╭──

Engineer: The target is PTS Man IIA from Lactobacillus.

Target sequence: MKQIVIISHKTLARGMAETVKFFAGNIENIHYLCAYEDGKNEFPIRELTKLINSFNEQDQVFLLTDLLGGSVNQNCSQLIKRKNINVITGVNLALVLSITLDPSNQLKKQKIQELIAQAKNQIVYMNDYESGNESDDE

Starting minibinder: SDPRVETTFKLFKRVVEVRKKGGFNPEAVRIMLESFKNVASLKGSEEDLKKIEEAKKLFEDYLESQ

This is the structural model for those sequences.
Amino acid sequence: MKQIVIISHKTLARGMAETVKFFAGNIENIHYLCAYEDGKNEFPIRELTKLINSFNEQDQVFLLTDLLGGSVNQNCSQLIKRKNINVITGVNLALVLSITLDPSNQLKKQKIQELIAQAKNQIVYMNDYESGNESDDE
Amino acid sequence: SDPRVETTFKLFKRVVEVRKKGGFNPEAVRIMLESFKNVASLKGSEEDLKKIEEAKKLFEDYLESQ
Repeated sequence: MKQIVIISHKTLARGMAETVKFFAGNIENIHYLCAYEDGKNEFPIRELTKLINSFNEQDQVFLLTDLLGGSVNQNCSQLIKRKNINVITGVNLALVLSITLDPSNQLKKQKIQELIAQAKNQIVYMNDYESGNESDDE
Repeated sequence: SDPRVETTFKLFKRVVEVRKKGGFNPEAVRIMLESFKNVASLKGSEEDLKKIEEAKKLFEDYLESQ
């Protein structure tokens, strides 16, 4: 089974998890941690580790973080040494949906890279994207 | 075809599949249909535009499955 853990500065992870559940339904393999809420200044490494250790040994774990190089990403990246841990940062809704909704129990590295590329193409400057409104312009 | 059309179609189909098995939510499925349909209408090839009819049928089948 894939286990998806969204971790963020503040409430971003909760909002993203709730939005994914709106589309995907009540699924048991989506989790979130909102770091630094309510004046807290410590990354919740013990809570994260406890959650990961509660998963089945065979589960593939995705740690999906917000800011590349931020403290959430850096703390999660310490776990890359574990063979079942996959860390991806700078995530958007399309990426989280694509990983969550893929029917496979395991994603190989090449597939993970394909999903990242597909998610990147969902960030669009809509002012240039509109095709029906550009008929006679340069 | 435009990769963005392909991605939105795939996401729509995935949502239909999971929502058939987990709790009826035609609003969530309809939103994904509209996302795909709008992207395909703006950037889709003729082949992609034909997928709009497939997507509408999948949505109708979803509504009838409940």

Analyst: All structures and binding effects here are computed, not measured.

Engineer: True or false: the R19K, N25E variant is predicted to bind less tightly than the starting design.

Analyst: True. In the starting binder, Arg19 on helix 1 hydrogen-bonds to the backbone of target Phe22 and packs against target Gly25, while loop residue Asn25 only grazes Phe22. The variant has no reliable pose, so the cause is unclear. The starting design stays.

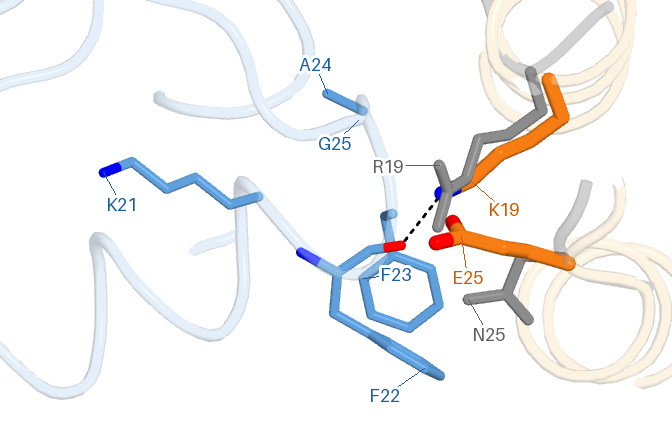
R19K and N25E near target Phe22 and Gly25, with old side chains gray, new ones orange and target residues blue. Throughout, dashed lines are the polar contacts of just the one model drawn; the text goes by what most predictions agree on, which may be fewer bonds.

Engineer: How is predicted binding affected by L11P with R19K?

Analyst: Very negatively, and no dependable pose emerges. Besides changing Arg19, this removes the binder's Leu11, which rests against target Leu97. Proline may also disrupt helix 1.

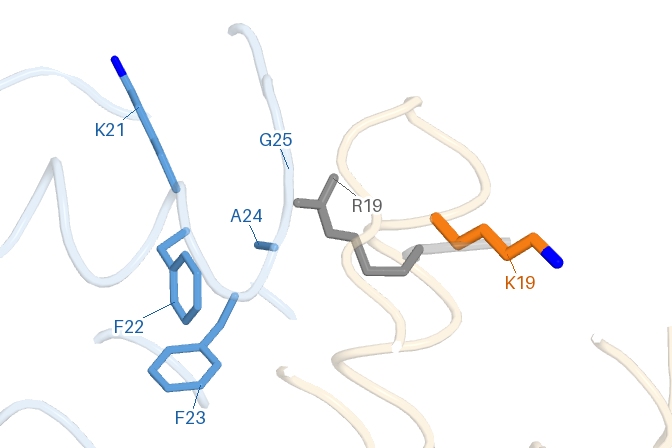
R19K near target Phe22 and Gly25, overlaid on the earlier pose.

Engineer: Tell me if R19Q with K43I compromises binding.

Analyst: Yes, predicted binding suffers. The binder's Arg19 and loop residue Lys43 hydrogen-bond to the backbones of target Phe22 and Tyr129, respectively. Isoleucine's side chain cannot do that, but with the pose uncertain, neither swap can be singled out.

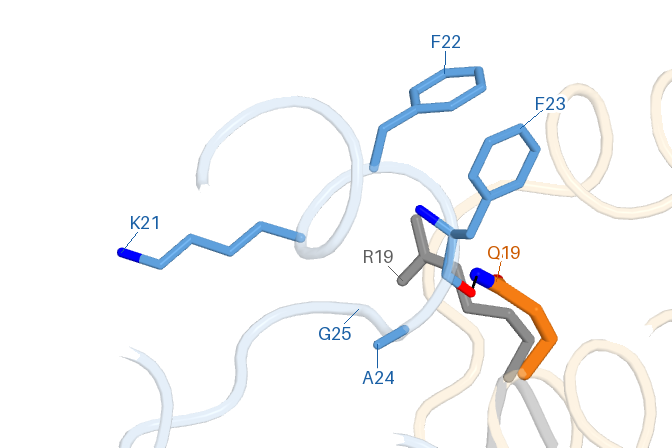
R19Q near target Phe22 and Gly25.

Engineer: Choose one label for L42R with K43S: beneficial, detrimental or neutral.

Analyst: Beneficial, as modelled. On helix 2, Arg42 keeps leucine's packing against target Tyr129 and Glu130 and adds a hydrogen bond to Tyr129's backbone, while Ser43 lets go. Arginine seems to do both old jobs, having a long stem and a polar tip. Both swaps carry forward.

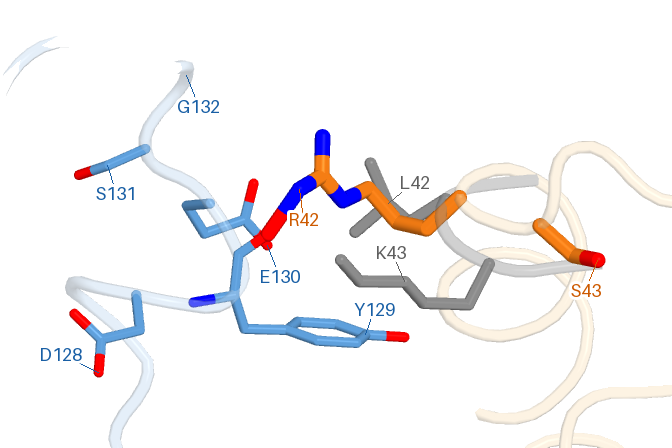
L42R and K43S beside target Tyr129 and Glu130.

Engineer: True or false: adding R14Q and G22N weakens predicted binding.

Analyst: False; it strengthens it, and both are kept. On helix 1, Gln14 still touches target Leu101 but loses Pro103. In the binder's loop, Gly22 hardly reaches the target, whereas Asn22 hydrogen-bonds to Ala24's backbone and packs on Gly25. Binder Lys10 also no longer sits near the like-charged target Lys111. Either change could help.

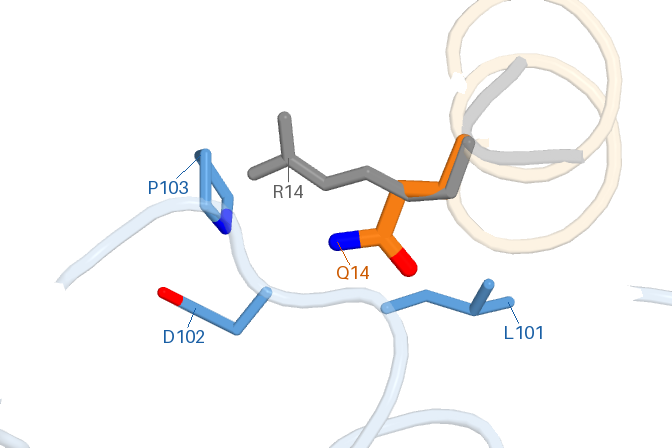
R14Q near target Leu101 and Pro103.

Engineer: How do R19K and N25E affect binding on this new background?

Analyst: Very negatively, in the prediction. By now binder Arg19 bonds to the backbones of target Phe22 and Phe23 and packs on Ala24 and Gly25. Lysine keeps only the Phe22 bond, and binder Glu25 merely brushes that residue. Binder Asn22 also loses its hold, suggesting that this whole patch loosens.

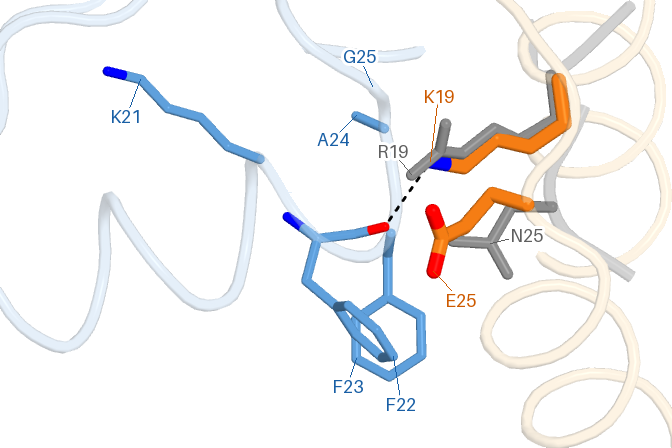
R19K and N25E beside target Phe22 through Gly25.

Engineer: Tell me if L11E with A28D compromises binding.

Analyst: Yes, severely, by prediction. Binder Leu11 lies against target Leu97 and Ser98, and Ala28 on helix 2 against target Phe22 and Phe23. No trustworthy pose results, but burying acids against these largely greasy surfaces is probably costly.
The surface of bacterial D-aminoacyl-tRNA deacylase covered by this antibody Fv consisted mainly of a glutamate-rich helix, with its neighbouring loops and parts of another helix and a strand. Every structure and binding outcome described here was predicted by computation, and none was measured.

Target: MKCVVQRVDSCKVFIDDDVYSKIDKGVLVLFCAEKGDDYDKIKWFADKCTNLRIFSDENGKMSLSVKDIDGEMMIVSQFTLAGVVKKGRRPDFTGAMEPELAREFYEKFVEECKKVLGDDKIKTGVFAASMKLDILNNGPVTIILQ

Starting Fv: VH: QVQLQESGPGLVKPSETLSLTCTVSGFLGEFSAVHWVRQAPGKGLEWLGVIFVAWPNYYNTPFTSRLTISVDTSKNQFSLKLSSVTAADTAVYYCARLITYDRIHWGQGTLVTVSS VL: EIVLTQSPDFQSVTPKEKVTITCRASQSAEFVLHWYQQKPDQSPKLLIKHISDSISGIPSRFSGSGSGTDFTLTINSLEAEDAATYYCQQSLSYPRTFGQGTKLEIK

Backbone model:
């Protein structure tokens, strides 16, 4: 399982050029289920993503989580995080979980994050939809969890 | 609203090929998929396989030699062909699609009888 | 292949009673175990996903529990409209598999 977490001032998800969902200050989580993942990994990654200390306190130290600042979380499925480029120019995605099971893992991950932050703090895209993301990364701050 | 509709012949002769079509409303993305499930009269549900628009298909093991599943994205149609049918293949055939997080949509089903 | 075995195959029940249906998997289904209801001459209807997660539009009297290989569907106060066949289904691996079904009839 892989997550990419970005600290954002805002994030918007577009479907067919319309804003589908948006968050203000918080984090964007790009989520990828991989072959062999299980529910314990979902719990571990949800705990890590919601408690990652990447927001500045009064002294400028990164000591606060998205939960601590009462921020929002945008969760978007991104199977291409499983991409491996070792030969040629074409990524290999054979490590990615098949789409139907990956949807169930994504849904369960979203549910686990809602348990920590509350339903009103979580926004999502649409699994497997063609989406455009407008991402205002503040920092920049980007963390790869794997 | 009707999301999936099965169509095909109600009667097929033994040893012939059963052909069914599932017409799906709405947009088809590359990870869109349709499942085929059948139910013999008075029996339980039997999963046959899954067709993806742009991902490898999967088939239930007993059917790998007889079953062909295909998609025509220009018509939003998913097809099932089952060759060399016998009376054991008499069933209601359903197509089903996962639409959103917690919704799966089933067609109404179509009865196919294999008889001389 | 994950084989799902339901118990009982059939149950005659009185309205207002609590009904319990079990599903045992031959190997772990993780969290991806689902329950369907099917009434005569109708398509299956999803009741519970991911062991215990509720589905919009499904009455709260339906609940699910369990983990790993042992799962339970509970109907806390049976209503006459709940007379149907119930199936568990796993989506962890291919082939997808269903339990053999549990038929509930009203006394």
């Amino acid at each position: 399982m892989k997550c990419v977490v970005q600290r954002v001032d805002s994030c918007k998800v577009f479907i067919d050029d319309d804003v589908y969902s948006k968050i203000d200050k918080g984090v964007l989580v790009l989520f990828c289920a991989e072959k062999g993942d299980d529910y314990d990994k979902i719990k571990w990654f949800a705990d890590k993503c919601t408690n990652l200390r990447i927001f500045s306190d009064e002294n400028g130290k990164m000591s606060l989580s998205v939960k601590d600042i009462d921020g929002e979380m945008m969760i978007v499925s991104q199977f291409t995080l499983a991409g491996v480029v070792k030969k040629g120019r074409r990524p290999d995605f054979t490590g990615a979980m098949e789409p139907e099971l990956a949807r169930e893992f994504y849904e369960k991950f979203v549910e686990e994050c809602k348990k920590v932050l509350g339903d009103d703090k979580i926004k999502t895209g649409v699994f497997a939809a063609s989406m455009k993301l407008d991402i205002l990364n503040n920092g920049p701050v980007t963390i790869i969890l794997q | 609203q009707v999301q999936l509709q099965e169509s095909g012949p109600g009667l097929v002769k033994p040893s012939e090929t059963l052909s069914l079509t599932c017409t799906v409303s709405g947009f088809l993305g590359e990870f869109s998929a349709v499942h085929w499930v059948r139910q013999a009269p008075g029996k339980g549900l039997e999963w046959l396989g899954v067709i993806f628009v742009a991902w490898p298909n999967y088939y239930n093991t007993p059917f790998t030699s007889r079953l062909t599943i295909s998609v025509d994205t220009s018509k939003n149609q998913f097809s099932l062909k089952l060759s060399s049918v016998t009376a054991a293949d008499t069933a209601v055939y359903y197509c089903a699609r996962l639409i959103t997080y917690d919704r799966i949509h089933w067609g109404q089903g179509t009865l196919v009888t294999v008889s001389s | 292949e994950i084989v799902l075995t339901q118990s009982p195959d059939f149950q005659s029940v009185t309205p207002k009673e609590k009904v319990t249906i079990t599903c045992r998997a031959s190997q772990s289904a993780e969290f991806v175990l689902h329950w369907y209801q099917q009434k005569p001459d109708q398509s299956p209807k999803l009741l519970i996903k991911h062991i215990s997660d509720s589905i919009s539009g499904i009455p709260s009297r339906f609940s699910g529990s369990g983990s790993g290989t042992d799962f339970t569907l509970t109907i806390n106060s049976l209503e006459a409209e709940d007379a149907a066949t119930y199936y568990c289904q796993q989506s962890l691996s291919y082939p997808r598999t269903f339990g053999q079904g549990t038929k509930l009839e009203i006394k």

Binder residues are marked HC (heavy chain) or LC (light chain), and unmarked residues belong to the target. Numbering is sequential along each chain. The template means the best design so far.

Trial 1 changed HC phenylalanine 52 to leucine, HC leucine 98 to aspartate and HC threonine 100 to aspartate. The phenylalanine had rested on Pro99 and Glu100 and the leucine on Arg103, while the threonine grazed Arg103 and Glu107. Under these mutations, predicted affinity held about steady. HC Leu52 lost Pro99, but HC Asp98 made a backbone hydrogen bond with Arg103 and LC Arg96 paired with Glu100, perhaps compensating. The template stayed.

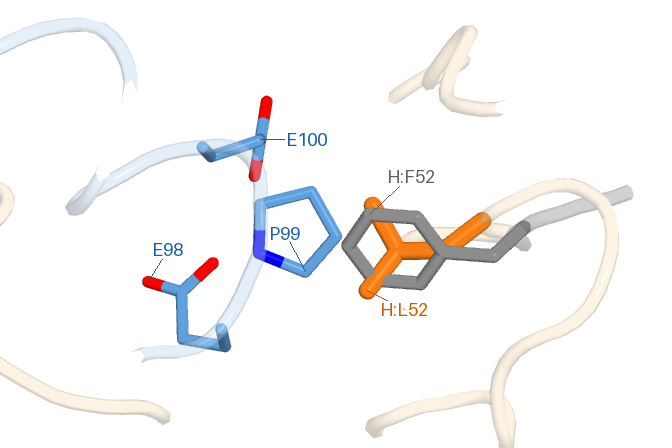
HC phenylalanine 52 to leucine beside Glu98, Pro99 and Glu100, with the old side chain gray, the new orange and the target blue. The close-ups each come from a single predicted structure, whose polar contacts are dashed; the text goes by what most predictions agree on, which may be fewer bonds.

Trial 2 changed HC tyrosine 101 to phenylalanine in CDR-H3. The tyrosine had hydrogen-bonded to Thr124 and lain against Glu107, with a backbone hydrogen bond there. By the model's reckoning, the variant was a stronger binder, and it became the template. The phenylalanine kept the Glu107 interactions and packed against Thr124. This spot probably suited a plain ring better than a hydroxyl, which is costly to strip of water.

╰──

Between and including the line with "L42R and K43S" and the line with "R19K and N25E beside", repeat every line exactly as it appears above, with pictures left out.

L42R and K43S beside target Tyr129 and Glu130.

Engineer: True or false: adding R14Q and G22N weakens predicted binding.

Analyst: False; it strengthens it, and both are kept. On helix 1, Gln14 still touches target Leu101 but loses Pro103. In the binder's loop, Gly22 hardly reaches the target, whereas Asn22 hydrogen-bonds to Ala24's backbone and packs on Gly25. Binder Lys10 also no longer sits near the like-charged target Lys111. Either change could help.

R14Q near target Leu101 and Pro103.

Engineer: How do R19K and N25E affect binding on this new background?

Analyst: Very negatively, in the prediction. By now binder Arg19 bonds to the backbones of target Phe22 and Phe23 and packs on Ala24 and Gly25. Lysine keeps only the Phe22 bond, and binder Glu25 merely brushes that residue. Binder Asn22 also loses its hold, suggesting that this whole patch loosens.

R19K and N25E beside target Phe22 through Gly25.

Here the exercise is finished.